Better logging in Node.js

Add context to your log messages

Gary Chambers
3 min readMay 18, 2014

Logging in Node.js via console.log is perfectly adequate for development and debugging, but what should you do if you want more robust logging in production? There are some very good options in the NPM registry: winston (Github: flatiron/winston, MIT) is a particularly expressive logging library, a strong addition to your Node.js toolbox. In many cases, it might make sense to use something like this in production; what follows is more of a thought exercise. Let’s assume for a moment that you want to roll your own logging — how might you go about that?

Enhancing the console

There are a variety of different console methods that build on top of process.stdout and process.stderr, writable streams available to any Node.js application. While these methods make it easy to write messages to an output stream, they lack the expressiveness to provide context about those messages. By augmenting the builtin console, however, we can add some very desirable features.

This code, for example, will prepend any log message with an ISO-8601 formatted date string. When logging in production, this is — without fail — the first thing I look for in an insightful log message.

["log", "warn", "error"].forEach(function(method) {
var oldMethod = console[method].bind(console);
console[method] = function() {
oldMethod.apply(
console,
[new Date().toISOString()].concat(arguments)
);
};
});
console.log("LOG ALL THE THINGS!!1!");
// "2014-05-18T09:00.000Z LOG ALL THE THINGS!!1!"

Of course, you may want a more terse, readable date string than this, but the concept is the same. moment.js (Github: moment/moment, MIT), for example, provides an easy-to-use date formatting vocabulary.

The next thing I would normally like to know is whether the message is an error, a notification, a warning, or something else entirely. Now, I could just do the same as above, prefixing the log message with “info”, “warn”, “error” and so on, but I prefer something a bit more visually accessible: console colours.

My favoured console colour library is cli-color (Github: medikoo/cli-color, MIT). This library exposes a simple API for wrapping text strings in one of 255 xterm colours. For convenience, it also defines named colours. So, how can take advantage of this for more expressive logging?

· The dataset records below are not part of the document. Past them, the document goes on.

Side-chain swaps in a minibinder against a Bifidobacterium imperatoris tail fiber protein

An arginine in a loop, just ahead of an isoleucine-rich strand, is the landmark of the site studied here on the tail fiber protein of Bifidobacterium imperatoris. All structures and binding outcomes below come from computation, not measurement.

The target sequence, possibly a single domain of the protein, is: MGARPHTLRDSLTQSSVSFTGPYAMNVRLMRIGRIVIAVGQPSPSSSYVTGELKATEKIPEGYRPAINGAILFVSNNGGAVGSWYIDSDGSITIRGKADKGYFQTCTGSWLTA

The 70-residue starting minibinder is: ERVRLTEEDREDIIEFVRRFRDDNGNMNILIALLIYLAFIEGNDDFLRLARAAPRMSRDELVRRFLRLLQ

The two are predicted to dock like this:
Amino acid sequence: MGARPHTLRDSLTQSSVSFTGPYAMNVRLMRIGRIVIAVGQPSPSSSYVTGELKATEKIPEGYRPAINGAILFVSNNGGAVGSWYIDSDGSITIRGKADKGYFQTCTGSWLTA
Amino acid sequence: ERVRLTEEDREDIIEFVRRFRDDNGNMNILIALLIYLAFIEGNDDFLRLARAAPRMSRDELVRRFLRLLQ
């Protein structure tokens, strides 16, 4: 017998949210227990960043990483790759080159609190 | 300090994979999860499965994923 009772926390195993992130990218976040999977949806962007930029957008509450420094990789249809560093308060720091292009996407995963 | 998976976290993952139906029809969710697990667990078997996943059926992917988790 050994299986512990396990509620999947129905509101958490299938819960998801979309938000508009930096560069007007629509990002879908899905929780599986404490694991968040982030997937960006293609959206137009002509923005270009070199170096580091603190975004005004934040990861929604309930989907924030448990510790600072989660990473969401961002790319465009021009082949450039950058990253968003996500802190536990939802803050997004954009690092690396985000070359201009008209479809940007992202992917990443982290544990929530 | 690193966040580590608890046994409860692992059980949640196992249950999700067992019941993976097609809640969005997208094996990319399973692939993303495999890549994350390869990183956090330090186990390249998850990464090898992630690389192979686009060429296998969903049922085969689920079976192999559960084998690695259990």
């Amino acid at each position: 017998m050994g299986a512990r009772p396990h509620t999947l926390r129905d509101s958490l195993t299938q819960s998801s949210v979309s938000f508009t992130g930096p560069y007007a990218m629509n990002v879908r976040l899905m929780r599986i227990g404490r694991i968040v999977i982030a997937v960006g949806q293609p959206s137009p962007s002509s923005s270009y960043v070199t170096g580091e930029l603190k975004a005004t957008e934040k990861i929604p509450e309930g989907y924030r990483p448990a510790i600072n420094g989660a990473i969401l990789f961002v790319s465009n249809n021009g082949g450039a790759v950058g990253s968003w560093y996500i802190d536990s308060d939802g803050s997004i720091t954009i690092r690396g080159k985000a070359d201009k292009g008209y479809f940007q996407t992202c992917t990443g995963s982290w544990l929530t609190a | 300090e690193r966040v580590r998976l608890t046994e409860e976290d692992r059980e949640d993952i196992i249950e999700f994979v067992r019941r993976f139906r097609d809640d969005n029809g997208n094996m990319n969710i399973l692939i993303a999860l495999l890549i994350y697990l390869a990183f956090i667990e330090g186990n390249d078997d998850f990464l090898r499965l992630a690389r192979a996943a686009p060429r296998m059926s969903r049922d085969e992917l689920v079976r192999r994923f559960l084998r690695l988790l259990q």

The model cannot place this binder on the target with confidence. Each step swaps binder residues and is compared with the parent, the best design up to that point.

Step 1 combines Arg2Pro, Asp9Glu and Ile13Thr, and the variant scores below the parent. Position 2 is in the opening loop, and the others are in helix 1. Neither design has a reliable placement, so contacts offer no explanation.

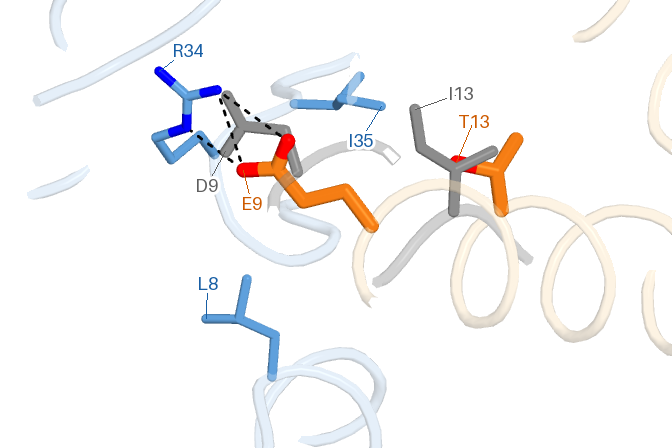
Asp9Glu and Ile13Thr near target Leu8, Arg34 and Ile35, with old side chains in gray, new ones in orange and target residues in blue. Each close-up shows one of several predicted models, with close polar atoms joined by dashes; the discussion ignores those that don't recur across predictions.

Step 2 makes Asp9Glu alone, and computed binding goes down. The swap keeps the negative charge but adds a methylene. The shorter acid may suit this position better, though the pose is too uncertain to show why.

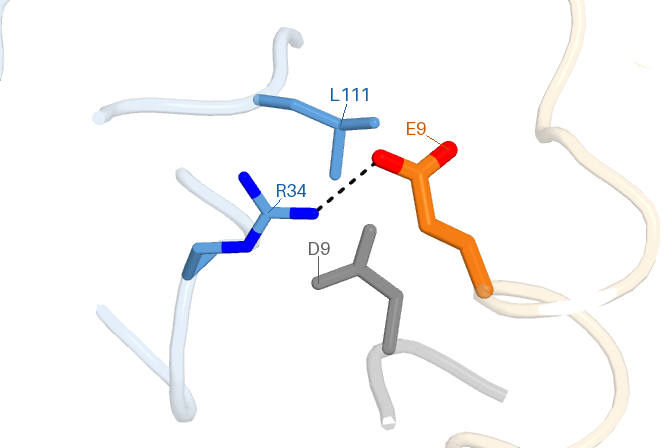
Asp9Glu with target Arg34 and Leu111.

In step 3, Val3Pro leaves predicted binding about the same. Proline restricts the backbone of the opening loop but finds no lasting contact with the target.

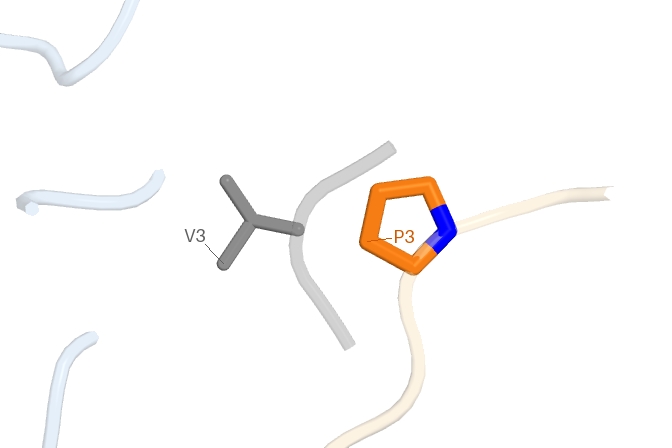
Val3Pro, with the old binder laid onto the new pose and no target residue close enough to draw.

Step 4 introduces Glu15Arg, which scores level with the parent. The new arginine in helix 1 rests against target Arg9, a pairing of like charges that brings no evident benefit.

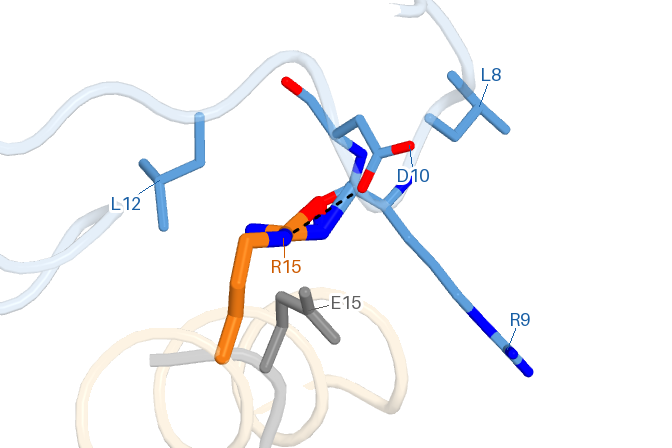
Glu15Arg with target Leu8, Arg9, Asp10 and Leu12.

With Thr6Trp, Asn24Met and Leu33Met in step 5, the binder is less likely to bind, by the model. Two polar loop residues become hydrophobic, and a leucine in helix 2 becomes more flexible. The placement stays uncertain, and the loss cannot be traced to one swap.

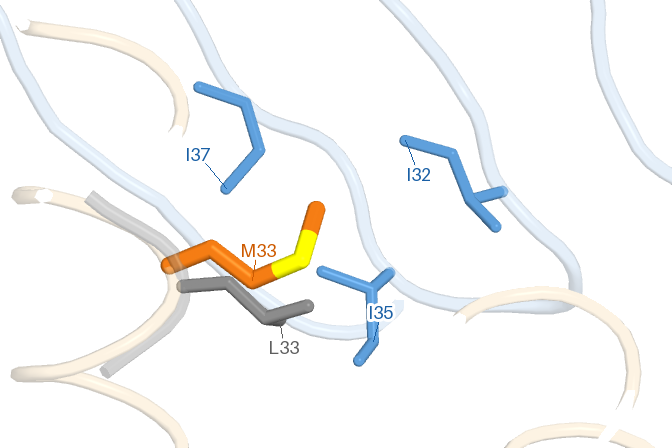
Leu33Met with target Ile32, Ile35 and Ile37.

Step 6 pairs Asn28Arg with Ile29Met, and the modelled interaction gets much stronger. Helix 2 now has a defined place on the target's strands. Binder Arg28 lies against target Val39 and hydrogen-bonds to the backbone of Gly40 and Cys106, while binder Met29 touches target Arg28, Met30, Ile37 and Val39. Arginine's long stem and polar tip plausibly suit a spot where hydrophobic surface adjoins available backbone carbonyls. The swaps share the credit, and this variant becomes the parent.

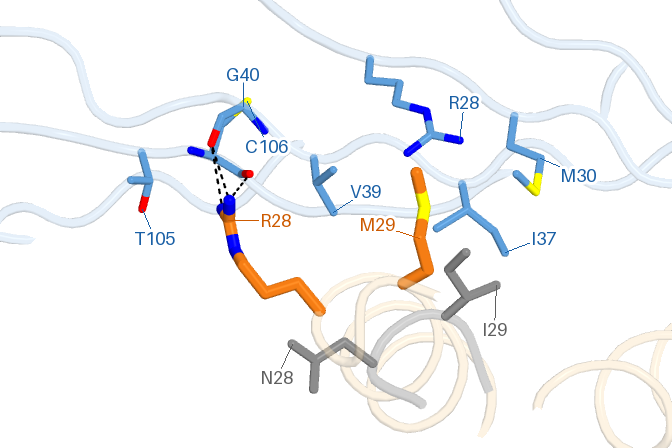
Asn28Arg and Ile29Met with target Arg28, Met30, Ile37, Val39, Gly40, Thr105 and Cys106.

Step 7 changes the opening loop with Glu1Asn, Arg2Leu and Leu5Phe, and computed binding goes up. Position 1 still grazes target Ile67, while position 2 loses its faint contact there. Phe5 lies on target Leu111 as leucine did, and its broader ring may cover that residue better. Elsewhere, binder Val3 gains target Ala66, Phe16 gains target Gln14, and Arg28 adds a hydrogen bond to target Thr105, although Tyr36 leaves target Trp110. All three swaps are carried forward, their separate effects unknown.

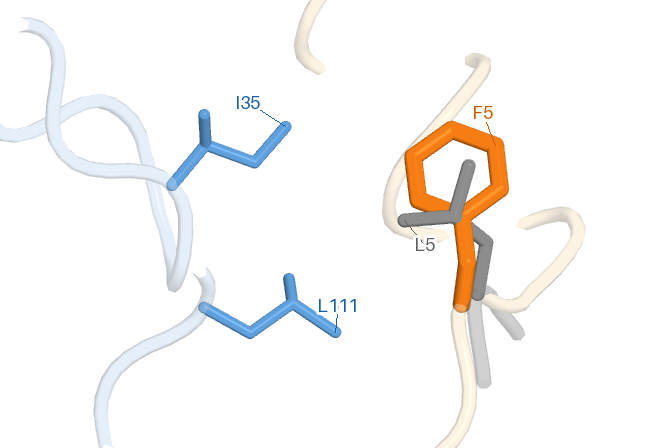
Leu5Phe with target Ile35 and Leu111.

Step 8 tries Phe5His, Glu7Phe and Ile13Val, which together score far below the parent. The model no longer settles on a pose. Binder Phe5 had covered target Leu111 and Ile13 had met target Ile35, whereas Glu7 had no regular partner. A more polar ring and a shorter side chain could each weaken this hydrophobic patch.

First, we define a mapping between console methods and appropriate colours:

var clc = require("cli-color");
var mapping = {
log: clc.blue,
warn: clc.yellow,
error: clc.red
};

Then, as above, we override the builtin console methods. In this example, I am only colourising the date string:

["log", "warn", "error"].forEach(function(method) {
var oldMethod = console[method].bind(console);
console[method] = function() {
oldMethod.apply(
console,
[mapping[method](new Date().toISOString())]
.concat(arguments)
);
};
});

Obviously, this is quite a trivial example, but there are far more interesting possibilities: error messages could be colour-coded based on their severity; in an access log, you may wish to distinguish between different status codes or different IP ranges.

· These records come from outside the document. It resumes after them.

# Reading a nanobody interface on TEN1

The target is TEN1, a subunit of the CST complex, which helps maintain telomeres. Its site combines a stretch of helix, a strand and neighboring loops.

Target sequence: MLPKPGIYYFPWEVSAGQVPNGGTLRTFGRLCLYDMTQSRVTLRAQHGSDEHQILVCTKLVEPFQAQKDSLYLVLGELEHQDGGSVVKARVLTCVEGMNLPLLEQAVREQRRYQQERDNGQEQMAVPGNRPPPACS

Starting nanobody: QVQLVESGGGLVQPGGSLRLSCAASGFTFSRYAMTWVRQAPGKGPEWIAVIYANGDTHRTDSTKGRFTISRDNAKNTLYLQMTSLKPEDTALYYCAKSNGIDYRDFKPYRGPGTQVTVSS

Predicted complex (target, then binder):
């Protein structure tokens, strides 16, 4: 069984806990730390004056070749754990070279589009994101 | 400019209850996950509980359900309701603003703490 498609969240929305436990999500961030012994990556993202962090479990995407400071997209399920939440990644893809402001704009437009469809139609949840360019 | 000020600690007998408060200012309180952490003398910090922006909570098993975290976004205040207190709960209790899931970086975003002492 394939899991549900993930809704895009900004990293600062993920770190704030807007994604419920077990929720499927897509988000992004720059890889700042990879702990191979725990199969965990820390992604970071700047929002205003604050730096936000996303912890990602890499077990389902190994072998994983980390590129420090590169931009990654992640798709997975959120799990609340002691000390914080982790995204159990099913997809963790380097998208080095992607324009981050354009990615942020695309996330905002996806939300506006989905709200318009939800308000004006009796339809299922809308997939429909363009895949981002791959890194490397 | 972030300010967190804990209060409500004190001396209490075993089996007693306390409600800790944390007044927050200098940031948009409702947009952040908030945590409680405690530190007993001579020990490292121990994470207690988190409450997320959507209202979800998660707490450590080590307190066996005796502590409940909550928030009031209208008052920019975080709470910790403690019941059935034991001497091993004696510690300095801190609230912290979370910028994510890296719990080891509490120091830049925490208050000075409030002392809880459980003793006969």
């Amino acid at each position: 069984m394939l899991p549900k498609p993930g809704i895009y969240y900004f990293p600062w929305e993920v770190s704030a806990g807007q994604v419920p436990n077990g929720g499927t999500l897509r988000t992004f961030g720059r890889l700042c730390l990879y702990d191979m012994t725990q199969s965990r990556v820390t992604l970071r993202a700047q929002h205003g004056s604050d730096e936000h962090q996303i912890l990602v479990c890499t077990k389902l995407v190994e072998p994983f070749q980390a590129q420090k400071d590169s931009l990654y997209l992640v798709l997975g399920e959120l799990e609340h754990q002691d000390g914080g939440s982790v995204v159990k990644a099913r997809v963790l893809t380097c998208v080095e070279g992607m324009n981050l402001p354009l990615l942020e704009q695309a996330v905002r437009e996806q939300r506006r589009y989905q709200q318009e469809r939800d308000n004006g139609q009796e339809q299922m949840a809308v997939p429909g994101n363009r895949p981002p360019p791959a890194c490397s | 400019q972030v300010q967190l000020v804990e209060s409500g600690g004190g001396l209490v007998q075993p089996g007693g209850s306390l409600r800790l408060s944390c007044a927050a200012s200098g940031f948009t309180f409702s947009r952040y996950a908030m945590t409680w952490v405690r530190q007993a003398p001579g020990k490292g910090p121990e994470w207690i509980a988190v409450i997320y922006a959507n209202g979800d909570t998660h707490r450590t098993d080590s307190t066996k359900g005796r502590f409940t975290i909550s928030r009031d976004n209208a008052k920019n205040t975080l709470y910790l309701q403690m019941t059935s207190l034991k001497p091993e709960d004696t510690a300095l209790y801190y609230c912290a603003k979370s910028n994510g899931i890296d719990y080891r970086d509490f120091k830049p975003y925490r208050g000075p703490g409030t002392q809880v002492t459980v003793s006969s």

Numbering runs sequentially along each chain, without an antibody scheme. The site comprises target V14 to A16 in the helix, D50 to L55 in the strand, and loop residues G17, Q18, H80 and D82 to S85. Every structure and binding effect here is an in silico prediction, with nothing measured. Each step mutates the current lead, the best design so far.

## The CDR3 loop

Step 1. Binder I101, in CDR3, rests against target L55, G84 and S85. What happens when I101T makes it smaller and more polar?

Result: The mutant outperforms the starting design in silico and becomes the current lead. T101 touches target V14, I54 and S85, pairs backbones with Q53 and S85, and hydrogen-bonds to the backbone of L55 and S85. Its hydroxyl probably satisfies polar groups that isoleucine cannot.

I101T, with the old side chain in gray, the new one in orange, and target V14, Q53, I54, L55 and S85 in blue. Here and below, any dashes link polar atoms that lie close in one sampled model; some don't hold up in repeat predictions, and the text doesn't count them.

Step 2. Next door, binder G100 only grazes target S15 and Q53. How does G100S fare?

How much you choose to extend your log messages depends largely on your requirements: an HTTP server might be concerned with access logs, while an embedded system or background service might care more about runtime errors, bad input data or the availability of other services.

Exploring all these different use cases is beyond the scope of this post, but in my experience, extending log messages in some of these ways can make the console a far more powerful, expressive tool.